▸ **Extracted data entries**
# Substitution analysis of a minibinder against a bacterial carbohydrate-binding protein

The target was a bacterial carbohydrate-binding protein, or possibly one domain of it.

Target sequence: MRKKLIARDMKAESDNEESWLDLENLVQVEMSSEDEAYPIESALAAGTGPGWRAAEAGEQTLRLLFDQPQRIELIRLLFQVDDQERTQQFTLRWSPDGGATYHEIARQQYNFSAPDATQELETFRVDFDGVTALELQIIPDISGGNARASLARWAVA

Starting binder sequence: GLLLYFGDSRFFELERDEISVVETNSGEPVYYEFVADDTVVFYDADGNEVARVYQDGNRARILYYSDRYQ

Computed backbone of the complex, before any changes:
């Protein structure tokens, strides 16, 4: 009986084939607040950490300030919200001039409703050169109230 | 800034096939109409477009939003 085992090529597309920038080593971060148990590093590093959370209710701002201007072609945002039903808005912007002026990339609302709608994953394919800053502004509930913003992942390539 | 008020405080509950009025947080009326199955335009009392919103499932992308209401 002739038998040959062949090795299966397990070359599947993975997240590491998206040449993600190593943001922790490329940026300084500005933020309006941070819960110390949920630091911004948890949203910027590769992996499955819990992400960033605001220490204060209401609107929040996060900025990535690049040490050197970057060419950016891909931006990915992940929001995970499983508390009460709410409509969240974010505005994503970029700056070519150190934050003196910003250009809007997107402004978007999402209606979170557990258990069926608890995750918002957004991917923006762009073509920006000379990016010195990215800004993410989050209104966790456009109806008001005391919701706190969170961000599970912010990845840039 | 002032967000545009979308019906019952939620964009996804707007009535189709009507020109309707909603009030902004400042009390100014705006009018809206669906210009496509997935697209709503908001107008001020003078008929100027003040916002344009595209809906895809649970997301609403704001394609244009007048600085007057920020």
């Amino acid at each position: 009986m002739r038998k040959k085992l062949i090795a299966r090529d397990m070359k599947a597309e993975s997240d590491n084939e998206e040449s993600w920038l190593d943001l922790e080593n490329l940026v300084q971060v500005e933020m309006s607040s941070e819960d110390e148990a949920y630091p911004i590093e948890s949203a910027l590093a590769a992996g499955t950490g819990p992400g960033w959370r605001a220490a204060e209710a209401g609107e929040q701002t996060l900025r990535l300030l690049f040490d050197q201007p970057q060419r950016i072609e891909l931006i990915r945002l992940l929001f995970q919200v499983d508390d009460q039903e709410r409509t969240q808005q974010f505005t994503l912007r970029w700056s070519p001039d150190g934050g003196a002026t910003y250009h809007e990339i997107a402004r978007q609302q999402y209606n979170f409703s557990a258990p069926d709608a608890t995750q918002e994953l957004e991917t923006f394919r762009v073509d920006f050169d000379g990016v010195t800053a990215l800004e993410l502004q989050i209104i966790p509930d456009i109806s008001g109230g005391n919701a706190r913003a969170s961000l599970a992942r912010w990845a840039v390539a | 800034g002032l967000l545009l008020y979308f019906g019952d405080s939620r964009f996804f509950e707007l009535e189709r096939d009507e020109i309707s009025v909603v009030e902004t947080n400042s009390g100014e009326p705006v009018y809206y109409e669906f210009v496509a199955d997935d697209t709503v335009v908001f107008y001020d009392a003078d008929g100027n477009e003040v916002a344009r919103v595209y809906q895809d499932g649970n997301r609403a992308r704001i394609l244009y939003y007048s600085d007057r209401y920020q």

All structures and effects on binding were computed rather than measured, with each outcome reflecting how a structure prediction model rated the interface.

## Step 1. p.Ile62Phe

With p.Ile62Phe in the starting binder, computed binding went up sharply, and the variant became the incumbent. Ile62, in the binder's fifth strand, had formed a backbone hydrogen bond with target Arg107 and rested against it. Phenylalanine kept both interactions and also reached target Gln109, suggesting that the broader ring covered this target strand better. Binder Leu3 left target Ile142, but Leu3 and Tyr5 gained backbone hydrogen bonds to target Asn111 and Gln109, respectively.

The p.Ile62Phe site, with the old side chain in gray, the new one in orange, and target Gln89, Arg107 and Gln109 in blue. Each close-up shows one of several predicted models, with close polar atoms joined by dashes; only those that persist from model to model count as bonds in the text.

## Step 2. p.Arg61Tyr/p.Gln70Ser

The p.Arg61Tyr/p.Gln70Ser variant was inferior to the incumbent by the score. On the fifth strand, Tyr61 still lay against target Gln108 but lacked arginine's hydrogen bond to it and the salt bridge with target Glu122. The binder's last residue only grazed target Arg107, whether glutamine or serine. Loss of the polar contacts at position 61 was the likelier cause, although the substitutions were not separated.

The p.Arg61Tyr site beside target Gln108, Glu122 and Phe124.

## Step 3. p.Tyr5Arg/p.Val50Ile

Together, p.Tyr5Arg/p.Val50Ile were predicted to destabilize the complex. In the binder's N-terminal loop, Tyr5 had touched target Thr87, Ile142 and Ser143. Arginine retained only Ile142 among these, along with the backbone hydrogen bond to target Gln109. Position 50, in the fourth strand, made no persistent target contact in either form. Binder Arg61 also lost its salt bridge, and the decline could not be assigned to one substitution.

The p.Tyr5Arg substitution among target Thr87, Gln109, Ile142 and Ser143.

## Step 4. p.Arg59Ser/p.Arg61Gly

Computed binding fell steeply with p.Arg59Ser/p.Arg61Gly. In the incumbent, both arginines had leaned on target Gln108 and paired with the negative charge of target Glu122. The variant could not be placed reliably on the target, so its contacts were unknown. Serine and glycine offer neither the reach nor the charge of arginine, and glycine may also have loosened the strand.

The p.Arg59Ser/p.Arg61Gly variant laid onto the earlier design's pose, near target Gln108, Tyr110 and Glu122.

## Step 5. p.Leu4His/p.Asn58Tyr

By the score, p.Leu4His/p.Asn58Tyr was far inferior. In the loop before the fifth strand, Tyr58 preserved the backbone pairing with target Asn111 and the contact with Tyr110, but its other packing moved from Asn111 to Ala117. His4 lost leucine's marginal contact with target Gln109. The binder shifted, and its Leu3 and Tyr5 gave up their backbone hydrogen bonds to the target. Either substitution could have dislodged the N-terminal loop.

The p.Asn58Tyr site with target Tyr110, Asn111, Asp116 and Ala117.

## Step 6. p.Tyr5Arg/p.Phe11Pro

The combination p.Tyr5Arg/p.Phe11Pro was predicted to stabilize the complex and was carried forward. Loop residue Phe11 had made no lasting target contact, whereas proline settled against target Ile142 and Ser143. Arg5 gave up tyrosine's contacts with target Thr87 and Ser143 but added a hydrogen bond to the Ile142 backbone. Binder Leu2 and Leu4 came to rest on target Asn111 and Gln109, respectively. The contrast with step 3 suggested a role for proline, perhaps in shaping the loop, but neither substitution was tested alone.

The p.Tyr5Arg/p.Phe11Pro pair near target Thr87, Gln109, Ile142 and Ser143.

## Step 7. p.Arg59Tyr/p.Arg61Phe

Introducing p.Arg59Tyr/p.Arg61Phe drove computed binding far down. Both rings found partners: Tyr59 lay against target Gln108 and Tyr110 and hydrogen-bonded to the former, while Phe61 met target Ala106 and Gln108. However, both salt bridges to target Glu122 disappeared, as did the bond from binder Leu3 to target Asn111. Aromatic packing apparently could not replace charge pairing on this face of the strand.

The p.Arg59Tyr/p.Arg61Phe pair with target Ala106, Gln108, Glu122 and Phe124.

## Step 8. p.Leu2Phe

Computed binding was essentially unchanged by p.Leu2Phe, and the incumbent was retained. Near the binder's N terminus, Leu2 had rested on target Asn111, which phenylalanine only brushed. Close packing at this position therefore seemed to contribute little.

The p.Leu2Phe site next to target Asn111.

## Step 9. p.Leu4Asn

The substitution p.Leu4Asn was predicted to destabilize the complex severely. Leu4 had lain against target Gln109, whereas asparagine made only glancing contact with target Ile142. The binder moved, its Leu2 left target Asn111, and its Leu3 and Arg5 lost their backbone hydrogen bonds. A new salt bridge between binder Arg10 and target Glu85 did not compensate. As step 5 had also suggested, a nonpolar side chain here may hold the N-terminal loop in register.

▸ **Prompt**
Up to and including the line with "Computed backbone of", output every line of the records above exactly, starting from the first; output nothing else.

▸ **Response**
# Substitution analysis of a minibinder against a bacterial carbohydrate-binding protein

The target was a bacterial carbohydrate-binding protein, or possibly one domain of it.

Target sequence: MRKKLIARDMKAESDNEESWLDLENLVQVEMSSEDEAYPIESALAAGTGPGWRAAEAGEQTLRLLFDQPQRIELIRLLFQVDDQERTQQFTLRWSPDGGATYHEIARQQYNFSAPDATQELETFRVDFDGVTALELQIIPDISGGNARASLARWAVA

Starting binder sequence: GLLLYFGDSRFFELERDEISVVETNSGEPVYYEFVADDTVVFYDADGNEVARVYQDGNRARILYYSDRYQ

Computed backbone of the complex, before any changes:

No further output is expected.